Prep 15 mins
Cook 1 hr
A lovely dish to serve on a cool fall evening! Adapted from Vegetarian Times cookbook, you're in for a treat! French, New England, Mid Atlantic
- 5 -6 lbs pumpkin (or kabocha squash)
- 2 large yellow onions, chopped (or red)
- 1 -2 tablespoon water
- 1 lb button mushroom, halved
- 1⁄4 cup sliced celery (optional)
- 1⁄4 cup white flour (or whole wheat)
- 2 -2 1⁄2 cups dry red wine
- 1⁄4 cup soy sauce
- 2 -3 vegetable bouillon cubes (optional)
- 1⁄2 teaspoon dried rosemary (2 tsp. fresh)
- 3 tablespoons dry sherry
- 1 -2 tablespoon honey
- 2 tablespoons balsamic vinegar
- fresh ground black pepper
- 5 garlic cloves, chopped coarsely
- Carve a 3-4 inch zigzagged circle in the top of the pumpkin or squash with a sharp knife, remove the top.
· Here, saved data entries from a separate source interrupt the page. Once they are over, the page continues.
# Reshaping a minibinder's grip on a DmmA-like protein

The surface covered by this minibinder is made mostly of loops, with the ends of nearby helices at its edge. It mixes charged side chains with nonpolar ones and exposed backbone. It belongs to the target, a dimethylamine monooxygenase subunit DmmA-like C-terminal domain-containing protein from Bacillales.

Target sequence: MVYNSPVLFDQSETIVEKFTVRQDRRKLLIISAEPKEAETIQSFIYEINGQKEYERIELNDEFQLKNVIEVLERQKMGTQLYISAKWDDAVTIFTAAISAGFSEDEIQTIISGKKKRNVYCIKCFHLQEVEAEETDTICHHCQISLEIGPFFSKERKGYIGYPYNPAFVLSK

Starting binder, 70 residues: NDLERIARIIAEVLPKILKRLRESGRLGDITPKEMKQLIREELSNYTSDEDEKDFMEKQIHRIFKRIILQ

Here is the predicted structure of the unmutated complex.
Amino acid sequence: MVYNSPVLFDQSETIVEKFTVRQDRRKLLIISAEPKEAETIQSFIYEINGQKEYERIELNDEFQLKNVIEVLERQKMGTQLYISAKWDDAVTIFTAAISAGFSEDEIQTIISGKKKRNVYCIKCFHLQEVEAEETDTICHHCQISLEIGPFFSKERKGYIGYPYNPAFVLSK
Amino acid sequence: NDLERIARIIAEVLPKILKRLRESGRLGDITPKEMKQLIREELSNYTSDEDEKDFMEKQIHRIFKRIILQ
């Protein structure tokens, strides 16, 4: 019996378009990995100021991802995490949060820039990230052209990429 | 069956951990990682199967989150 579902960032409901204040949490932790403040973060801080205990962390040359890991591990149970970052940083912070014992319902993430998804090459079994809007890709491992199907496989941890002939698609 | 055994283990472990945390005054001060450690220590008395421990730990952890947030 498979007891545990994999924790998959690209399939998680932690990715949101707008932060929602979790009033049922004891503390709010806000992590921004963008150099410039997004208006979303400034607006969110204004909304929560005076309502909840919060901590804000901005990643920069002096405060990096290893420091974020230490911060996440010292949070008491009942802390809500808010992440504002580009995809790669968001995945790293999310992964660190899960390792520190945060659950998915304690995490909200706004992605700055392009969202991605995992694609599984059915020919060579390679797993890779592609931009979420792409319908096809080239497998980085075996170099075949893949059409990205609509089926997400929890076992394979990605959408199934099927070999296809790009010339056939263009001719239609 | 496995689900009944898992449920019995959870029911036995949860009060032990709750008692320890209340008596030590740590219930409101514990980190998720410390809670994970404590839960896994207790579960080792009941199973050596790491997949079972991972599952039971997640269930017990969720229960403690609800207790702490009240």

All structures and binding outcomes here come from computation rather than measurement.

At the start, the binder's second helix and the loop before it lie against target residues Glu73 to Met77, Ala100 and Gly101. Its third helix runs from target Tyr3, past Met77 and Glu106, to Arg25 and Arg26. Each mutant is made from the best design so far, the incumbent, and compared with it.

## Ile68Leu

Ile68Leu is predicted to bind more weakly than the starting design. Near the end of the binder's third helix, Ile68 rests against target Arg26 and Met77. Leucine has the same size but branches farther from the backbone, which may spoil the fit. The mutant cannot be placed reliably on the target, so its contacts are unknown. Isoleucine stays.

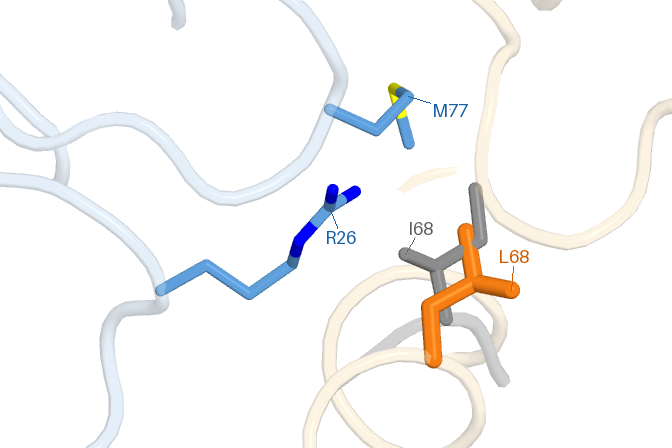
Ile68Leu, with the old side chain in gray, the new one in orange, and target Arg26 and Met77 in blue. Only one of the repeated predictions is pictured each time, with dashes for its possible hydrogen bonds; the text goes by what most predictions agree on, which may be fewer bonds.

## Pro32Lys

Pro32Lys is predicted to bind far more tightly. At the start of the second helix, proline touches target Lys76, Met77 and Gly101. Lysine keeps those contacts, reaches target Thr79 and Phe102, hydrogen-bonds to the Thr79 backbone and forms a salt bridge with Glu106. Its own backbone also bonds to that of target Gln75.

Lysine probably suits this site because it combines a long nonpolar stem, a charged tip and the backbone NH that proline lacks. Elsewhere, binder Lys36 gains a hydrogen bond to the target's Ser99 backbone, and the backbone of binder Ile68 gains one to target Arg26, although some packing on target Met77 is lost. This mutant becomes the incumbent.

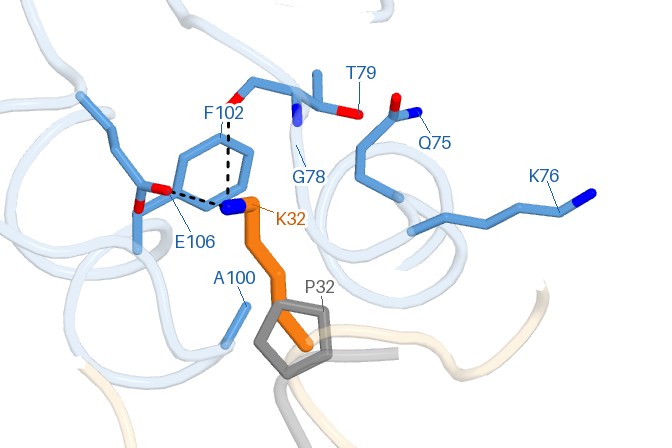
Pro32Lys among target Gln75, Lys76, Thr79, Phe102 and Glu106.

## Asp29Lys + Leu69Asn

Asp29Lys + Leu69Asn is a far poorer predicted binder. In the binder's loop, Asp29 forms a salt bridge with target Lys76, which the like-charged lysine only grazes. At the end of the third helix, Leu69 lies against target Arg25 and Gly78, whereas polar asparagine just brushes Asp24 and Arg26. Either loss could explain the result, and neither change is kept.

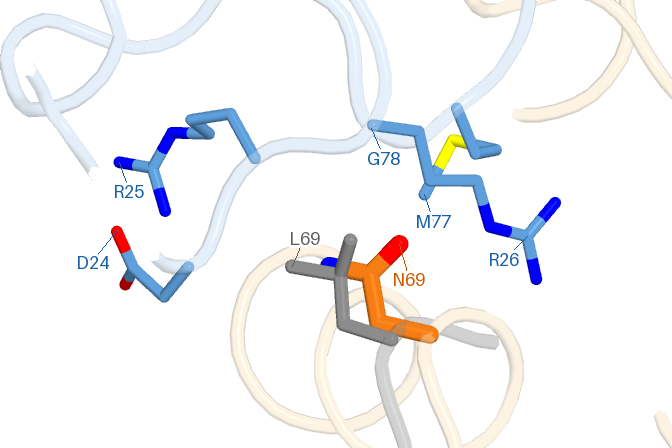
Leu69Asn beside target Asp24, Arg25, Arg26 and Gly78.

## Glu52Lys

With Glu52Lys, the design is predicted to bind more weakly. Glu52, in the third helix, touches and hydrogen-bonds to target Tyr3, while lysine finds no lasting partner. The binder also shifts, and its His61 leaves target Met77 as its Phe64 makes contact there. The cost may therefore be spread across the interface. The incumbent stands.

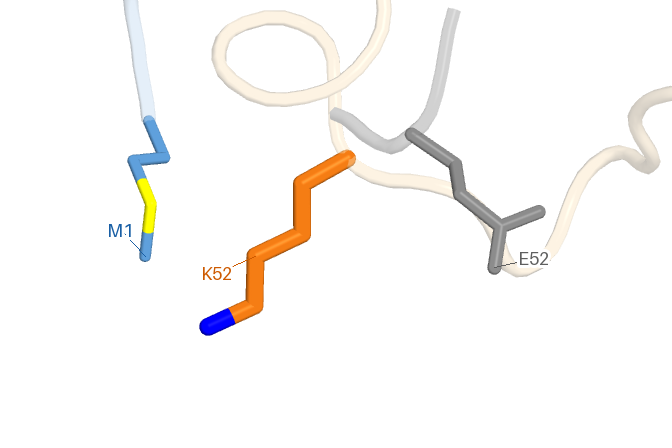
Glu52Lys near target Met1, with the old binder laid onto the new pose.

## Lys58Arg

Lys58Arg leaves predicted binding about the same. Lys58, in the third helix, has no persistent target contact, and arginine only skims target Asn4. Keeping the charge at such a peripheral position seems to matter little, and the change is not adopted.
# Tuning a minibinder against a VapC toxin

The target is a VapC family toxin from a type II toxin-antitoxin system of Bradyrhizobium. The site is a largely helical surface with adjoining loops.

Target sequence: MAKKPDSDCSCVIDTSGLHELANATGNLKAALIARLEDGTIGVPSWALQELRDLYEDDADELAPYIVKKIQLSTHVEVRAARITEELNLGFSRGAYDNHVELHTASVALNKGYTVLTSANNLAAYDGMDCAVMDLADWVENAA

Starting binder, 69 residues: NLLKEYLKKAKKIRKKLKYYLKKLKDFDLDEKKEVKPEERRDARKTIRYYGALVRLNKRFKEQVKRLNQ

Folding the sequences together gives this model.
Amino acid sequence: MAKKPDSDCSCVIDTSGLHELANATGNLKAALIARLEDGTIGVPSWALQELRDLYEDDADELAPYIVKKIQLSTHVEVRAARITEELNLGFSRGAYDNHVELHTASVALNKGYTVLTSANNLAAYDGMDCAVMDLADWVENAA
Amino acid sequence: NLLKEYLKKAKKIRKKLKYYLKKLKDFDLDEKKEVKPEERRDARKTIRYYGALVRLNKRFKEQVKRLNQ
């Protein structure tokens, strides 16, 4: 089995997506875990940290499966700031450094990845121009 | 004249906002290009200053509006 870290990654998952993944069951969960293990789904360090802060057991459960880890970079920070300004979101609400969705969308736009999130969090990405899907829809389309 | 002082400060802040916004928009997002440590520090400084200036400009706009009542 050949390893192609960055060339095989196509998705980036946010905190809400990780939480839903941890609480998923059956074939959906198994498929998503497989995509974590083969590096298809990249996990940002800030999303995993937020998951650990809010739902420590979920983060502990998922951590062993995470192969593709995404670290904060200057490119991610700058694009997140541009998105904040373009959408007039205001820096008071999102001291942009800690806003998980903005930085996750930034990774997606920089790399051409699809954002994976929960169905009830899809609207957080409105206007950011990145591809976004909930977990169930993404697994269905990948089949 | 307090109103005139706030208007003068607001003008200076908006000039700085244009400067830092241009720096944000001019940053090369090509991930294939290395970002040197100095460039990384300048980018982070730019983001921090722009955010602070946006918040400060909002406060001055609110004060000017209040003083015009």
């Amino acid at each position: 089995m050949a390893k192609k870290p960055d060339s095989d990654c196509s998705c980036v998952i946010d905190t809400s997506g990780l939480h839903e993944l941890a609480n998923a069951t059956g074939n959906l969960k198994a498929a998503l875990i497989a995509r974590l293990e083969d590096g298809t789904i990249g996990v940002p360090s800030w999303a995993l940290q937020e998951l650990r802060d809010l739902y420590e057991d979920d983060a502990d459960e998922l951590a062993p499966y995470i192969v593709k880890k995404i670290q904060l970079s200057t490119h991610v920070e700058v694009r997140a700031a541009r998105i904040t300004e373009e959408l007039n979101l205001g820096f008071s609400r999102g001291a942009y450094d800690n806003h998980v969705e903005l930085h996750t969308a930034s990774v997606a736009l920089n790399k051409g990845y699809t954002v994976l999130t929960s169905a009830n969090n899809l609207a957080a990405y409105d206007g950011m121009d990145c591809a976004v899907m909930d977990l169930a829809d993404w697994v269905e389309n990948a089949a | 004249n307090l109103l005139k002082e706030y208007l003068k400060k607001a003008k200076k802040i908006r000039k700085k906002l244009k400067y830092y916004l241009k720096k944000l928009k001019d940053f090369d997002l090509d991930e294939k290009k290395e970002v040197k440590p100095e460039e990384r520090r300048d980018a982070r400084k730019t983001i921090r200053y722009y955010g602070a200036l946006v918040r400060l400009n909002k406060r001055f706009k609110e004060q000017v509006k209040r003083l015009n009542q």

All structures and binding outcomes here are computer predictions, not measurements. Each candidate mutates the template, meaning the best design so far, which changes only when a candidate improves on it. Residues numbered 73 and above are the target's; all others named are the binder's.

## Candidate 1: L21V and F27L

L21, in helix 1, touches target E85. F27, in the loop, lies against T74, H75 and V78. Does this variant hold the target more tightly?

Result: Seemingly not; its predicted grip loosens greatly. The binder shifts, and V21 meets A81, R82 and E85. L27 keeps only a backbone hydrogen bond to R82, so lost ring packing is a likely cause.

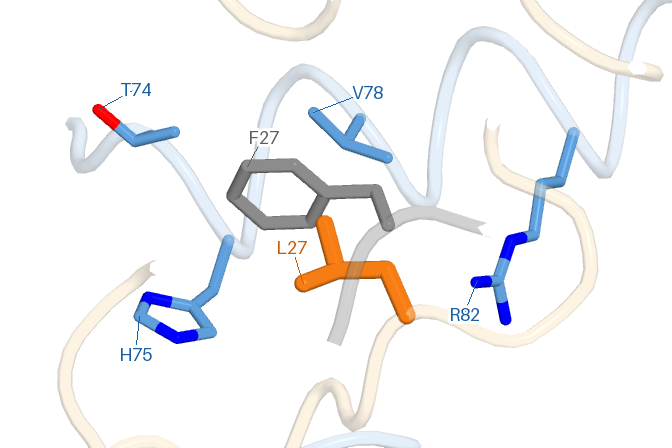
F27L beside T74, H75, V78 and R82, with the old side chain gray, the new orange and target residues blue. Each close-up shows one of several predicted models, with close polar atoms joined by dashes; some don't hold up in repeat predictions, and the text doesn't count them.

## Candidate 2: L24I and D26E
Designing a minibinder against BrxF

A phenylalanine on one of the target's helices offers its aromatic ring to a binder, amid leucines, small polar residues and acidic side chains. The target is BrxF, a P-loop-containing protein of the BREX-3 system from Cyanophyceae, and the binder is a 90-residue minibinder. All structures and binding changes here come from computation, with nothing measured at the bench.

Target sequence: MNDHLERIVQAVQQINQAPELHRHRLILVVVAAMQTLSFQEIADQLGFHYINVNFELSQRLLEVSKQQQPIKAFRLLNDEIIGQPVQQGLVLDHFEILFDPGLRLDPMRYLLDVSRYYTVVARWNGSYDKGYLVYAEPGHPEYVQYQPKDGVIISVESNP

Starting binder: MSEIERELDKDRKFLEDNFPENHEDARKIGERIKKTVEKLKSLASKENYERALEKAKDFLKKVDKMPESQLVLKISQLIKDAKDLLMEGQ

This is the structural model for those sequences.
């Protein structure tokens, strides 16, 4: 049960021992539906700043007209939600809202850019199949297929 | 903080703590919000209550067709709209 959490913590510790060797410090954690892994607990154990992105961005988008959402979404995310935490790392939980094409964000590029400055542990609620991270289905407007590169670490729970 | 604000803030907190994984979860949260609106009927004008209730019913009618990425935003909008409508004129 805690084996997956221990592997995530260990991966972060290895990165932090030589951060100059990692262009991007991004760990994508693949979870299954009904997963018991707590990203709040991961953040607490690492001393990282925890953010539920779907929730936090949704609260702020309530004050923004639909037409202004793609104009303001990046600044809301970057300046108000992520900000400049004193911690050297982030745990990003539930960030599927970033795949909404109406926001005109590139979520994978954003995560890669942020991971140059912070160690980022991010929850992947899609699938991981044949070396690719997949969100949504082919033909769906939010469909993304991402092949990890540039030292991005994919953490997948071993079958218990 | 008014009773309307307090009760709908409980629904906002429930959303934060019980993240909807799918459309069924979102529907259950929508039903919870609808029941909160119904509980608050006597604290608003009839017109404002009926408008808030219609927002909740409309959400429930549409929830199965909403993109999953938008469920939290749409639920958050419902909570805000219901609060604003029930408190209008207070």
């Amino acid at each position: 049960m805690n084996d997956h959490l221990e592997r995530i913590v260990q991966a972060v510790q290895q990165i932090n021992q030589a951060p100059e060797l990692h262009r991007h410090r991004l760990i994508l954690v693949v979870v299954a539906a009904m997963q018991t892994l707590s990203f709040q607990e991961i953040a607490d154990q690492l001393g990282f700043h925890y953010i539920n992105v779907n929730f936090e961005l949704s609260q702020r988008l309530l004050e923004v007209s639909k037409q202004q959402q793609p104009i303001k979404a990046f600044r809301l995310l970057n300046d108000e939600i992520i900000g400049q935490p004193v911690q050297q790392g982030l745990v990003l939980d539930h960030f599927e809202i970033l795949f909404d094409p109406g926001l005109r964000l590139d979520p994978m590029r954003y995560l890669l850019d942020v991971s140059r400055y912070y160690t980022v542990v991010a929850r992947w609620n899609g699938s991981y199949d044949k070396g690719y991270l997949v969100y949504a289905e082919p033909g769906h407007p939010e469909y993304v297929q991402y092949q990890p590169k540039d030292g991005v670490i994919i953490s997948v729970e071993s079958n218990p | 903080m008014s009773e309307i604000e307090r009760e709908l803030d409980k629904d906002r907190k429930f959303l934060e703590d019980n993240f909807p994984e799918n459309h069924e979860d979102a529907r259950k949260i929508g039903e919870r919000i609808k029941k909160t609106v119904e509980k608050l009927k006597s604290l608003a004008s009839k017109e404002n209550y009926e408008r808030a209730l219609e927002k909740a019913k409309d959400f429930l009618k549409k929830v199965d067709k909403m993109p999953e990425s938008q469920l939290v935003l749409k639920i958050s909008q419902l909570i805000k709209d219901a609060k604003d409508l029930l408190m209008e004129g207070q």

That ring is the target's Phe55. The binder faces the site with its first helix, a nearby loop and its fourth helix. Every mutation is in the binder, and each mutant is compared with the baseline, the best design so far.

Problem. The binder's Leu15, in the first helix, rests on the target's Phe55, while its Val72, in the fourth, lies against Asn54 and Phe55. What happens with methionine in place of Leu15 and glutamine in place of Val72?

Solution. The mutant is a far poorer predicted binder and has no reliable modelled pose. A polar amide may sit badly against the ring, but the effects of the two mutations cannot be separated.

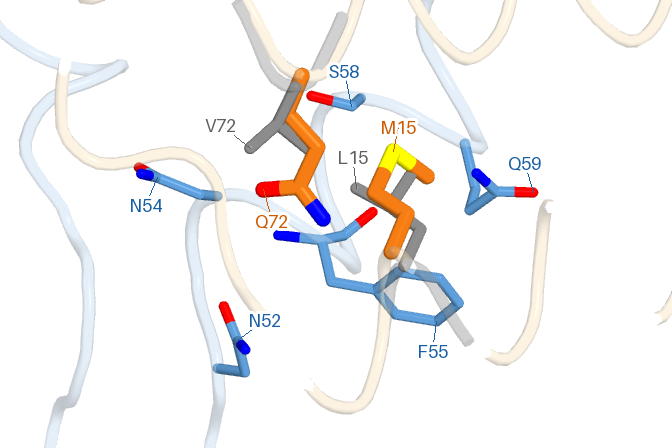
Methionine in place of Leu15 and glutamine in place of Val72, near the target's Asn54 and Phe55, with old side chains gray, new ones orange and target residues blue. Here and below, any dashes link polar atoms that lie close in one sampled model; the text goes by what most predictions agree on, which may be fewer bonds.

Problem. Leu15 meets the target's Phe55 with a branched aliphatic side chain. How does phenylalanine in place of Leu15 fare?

If the peel is too thick to cut easily, bake the pumpkin at 350°F for 15 to 20 minutes to soften it. Remove and discard the seeds, and use a large spoon to scrape out the strings.
- In a large skillet, saute onions in water for a few minutes. Add the mushrooms and celery, cover and simmer for a few minutes, until they have begun to release their juices. Stir in flour and cook 1 minute. Then add 2 cups red wine and the remaining ingredients, and cook 15 minutes, stirring frequently.
- Preheat the oven to 350°F Pour the stew into the pumpkin and place it in a large, shallow dish(a baking dish or pie plate) and put the top of the pumpkin on. Bake until the pumpkin is very soft, about 1 hour. While baking, stir the stew a few times, adding the remaining 1/2 cup wine if too much liquid evaporates or is absorbed.
- To serve, spoon out some stew and scrape out some of the pumpkin onto each plate. Enjoy!
This was a success, and very impressive to guests. I used a cooking/baking pumpkin...not sure if a "carving" pumpkin would be the same. I used yellow onion, no celery, a mix of button and cremini mushrooms, ww flour, 1 veg boullion cube, and had to skip the sherry because we didn't have any. My pumpkin was just under 6 pounds and my soup didn't quite fit in, so I just heated up the extra separately. Next time I do this, I'll be sure to look for the squattest possible pumpkin, so that there will be room to get my ladle through the opening (had to serve with a different implement). I also might bake the pumpkin a bit ahead of time (possibly upside down with the top in a bit of water), because I found that the bottom parts softened up more than the upper parts so it was harder to get any scrapings out of the top. This is great because I have now taken the remaining pumpkin flesh, which I will cook a bit more to fully soften, then mash up and make into another soup. And the flavor and aroma of the soup were incredible...it's amazing what a few simple ingredients can do together! Thanks for a new kind of recipe.
Oh my! I just made this and it is AMAZING!!! The stew is good enough to eat on its own or with some potatoes added in. All of the ingredients played very well with each other making a complex flavor and very satisfying meal.